On January 31, 2024, they released their eighth single, "Queen of Tone / Crush Alone". On March 31, Marina Nishii, Maro Kannagi, Riko Yachia, and Nodoka Shizume left the group and ZOC suspended group activities. Karen Aizome left ZOC on November 4.

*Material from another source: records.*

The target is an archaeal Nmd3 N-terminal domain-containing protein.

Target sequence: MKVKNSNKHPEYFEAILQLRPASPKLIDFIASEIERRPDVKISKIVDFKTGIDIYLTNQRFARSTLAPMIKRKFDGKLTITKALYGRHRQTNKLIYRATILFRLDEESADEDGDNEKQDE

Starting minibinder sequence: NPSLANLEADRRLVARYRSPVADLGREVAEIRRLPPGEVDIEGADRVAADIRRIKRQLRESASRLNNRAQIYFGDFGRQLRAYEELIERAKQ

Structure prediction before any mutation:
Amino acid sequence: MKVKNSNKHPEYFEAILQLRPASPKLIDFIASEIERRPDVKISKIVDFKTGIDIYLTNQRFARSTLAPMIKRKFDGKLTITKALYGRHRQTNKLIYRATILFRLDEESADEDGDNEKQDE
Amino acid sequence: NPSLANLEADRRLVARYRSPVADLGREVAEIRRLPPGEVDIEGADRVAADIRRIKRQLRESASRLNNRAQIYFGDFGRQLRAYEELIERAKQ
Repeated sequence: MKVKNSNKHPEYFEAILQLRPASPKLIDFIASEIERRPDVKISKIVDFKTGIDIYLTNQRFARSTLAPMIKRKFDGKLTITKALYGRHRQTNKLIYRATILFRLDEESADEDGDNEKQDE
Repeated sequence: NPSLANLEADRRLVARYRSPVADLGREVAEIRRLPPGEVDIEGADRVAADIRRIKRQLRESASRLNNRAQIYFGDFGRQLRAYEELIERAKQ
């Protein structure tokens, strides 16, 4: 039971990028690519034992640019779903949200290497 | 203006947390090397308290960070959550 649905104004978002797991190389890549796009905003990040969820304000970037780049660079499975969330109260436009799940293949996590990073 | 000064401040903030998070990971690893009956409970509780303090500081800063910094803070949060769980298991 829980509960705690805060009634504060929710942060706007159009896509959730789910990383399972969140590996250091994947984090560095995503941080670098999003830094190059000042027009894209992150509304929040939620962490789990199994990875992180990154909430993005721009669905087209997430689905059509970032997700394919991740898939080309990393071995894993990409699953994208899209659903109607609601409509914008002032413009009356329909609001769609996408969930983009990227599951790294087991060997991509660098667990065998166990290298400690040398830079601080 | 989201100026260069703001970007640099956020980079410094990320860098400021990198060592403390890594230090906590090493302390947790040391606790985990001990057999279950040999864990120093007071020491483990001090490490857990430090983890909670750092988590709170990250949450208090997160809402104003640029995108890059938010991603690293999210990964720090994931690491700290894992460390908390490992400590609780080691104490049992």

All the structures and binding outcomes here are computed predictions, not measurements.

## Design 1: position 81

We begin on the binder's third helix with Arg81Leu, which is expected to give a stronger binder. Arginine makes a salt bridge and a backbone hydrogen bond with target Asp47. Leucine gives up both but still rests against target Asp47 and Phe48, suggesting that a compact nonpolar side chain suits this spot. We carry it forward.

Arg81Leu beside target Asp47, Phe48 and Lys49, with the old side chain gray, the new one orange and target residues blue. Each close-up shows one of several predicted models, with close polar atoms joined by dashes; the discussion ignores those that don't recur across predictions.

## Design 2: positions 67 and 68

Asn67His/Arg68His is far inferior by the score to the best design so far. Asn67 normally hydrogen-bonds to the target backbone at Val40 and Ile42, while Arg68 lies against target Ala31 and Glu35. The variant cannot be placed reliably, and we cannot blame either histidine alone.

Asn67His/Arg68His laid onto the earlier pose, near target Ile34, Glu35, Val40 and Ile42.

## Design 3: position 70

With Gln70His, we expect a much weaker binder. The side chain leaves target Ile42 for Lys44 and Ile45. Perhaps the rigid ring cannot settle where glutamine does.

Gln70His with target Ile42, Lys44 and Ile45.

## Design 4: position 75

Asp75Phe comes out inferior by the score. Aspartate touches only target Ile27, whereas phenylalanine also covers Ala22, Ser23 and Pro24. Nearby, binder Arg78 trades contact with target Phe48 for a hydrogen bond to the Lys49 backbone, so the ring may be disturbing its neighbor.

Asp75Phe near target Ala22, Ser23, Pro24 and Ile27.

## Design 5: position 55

===2025: ZOCX and re-formation as a co-ed group===
On January 1, 2025, ZOC renamed to ZOCX and a new line-up was revealed. Seiko and Aimi from the previous line-up remained members, while Kanano Senritsu, a concurrent member of Femme Fatale and Akuma no Kiss, who had left ZOC in July 2020 re-joined, and new members Mayu Sentsubaki, who is a concurrent member of Chinhoza, Miyuki Amakuni, a former member of Mameshiba no Taigun, and Hau NecoNecoNeco, a former member of M!LK, Monoclone, and Yumekui Neon, joined the group. ZOCX became a co-ed group with its first male member Hau NecoNecoNeco. They released their ninth single, "Badface / Endinging", on April 1. On June 6, ZOCX performed alongside Mapa and Piggs at WACK in the UK Vol. 6 which took place at The Underworld in London.

==Members==
===Current===
- Seiko Oomori (大森靖子) (2018–present)
- Aimi Chao (荼緒あいみ) (2023–present)
- Kanano Senritsu (戦慄かなの) (2018–2020; 2025–present)
- Mayu Sentsubaki (千椿真夢) (2025–present)
- Miyuki Amakuni (天國3ゅ姫) (2025–present)
- Hau NecoNecoNeco (猫猫猫はう) (2025–present)

===Former===
- Fin Kitoki (葵時フィン) (2018)
- Sayaka Unagi (兎凪さやか) (2018–2019)
- Katy Kashī (香椎かてぃ) (2018–2021)
- Jonah Kirano (吉良乃ジョナ) (2021–2022)
- Marina Nishii (西井万理那) (2018–2024)
- Maro Kannagi (巫まろ) (2020–2024)
- Riko Yachia (雅雀り子) (2020–2024)
- Nodoka Shizume (鎮目のどか) (2021–2024)
- Karen Aizome (藍染カレン) (2018–2024)

==Discography==
===Studio albums===

| Title | Album details | Peak positions |  |  |
| JPN | JPN Comb. | JPN Hot |
| PvP | Released: June 9, 2021; Label: Avex Trax; Formats: CD, digital download; | 11 | 13 | 16 |

===Singles===

| Title | Year | Peak positions |  |  | Album |
| JPN | JPN Comb. | JPN Hot |
| "Family Name" | 2019 | 8 | 15 | — | PvP |
| "Danshari Kareshi" (断捨離彼氏) | 6 | 7 | 24 |
| "Shinemagic / Hyalu Lonely Girl" (Shinemagic / ヒアルロンリーガール) | 2020 | 9 | 41 | — |
| "Age of ZOC / Don't Trust Teenager" | 2021 | 5 | 35 | — |
| "Katsurei Girl / Begging" (割礼Girl / Begging) with Bis | 14 | — | — | Non-album singles |
| "Tiffany Tiffany / Wagamama Pajama" (Tiffany Tiffany / わがままぱじゃま) | 2022 | 3 | 13 | 76 |
| "Metamemento" (メタメメント) | 2023 | 3 | — | — |
| "Happy Ending Extra Innings" (ハッピーエンド延長戦) | 12 | — | — |
| "Ichigo Kanzen Hanzai / Neko no Kuni" (いちご完全犯罪/猫の国) with Mapa | 8 | — | — |
| "Queen of Tone / Crush Alone" | 2024 | 16 | — | — |
| "Badface / Endinging" | 2025 | 12 | — | — |
"—" denotes releases that did not chart or were not released in that region.